Multimodal analysis of in vitro hematopoiesis reveals blood cell-specific genetic impacts on complex disease traits

In vitro hematopoiesis systems can be used to define mechanisms for blood cell formation and function, produce cell therapeutics, and model blood cell contributions to systemic disease.

Hematopoietic progenitor cell (HPC) production remains inefficient, precluded by knowledge gaps related to specification and morphogenesis of specialized hemogenic endothelial cells, which undergo an endothelial-to-hematopoietic transition (EHT) to form HPCs. We elected to define changes in gene expression and chromatin organization during HPC formation to reveal regulatory mechanisms. Using paired single cell RNA/ATAC sequencing together with Hi-C, we profiled cells before and after EHT. Pathway analysis and pseudotime inferences confirmed a continuum of stromal and endothelial cells undergoing development into HE cells and lineage-based HPCs in vitro . In these cell types, we characterize cis-regulatory elements and transcriptional regulatory activities that facilitate EHT and HPC homeostasis, including for SNAI1, SOX17, TGFβ, STAT4, as well as for GFI1b and KLF1 in megakaryocyte- and erythroid-biased progenitors, respectively.
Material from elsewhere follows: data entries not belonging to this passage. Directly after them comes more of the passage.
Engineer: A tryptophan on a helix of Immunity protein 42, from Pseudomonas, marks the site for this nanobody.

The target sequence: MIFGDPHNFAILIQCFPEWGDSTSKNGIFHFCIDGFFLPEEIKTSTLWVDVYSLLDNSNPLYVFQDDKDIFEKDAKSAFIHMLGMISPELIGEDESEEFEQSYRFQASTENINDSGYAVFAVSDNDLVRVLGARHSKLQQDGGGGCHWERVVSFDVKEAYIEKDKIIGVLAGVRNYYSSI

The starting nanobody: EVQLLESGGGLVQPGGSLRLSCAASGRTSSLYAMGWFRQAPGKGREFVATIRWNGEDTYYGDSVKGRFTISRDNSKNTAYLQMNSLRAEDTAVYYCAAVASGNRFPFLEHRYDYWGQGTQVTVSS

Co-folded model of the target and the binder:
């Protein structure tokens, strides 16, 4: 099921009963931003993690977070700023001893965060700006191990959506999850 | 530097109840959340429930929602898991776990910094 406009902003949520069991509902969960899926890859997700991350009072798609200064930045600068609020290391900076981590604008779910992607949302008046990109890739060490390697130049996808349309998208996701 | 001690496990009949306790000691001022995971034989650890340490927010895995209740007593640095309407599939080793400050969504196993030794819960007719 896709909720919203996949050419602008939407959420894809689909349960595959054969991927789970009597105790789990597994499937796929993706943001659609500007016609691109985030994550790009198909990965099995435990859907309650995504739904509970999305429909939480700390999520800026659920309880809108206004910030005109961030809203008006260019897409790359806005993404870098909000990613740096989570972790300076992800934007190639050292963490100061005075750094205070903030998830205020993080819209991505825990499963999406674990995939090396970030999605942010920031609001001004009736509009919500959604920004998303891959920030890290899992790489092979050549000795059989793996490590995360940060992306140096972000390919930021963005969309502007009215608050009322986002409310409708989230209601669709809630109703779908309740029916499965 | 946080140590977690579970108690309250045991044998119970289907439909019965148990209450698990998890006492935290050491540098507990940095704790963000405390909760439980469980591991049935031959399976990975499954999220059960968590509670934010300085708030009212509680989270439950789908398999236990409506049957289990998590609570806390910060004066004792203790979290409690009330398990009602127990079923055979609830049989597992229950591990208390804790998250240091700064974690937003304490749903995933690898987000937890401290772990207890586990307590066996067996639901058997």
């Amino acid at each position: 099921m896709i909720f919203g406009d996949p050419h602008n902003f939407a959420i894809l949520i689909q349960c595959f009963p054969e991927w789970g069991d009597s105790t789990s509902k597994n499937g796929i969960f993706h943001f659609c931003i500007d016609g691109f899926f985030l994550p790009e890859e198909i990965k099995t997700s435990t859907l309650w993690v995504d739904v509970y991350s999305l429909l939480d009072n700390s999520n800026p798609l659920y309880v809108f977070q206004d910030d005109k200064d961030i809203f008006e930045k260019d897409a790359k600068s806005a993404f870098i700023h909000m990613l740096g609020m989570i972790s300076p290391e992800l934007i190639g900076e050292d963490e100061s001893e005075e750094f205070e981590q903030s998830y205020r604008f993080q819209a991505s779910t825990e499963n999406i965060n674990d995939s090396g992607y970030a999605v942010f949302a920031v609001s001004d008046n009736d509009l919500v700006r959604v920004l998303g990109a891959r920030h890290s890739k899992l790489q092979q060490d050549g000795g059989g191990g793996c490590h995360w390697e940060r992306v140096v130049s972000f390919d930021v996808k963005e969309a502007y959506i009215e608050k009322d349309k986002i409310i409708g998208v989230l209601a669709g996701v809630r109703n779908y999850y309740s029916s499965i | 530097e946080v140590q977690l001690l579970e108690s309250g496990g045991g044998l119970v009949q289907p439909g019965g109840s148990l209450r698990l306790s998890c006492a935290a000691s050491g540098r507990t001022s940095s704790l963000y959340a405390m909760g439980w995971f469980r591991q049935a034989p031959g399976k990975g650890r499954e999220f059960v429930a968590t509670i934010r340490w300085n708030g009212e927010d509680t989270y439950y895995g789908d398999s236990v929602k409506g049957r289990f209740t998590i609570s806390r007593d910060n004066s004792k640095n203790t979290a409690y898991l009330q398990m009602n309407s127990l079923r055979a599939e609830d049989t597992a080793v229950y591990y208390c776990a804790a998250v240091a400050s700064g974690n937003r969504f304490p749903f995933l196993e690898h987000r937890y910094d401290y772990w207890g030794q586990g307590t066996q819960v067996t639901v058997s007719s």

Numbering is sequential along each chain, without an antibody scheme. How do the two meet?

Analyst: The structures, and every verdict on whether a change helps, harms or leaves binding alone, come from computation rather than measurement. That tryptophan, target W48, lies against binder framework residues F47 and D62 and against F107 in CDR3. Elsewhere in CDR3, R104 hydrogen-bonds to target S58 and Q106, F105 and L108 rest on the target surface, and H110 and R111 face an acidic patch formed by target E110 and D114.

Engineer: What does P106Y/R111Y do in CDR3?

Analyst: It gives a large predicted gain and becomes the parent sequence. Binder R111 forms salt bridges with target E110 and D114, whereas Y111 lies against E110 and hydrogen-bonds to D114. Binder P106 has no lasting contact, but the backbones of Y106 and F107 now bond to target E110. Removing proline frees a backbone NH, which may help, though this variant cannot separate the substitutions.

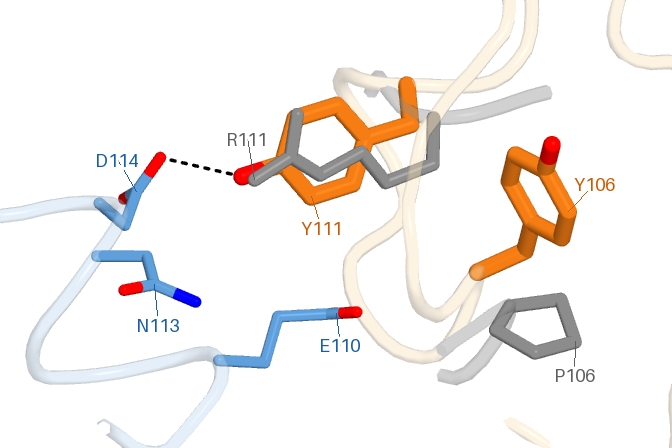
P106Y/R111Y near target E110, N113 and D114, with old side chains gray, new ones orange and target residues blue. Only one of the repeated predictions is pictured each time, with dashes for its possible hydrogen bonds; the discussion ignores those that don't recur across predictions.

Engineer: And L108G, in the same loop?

We then leveraged our insights into chromatin organization among in vitro -derived cells to assess enrichments corresponding to human trait variation reported in human genome wide association studies. HPCs revealed locus enrichment for quantitative blood traits and autoimmune disease predisposition, which were particularly enriched in myeloid- and lymphoid-biased populations. Stromal and endothelial cells from our in vitro cultures were specifically enriched for accessible chromatin at blood pressure loci. Our findings reveal genes and mechanisms governing in vitro hematopoietic development and blood cell-related disease pathology.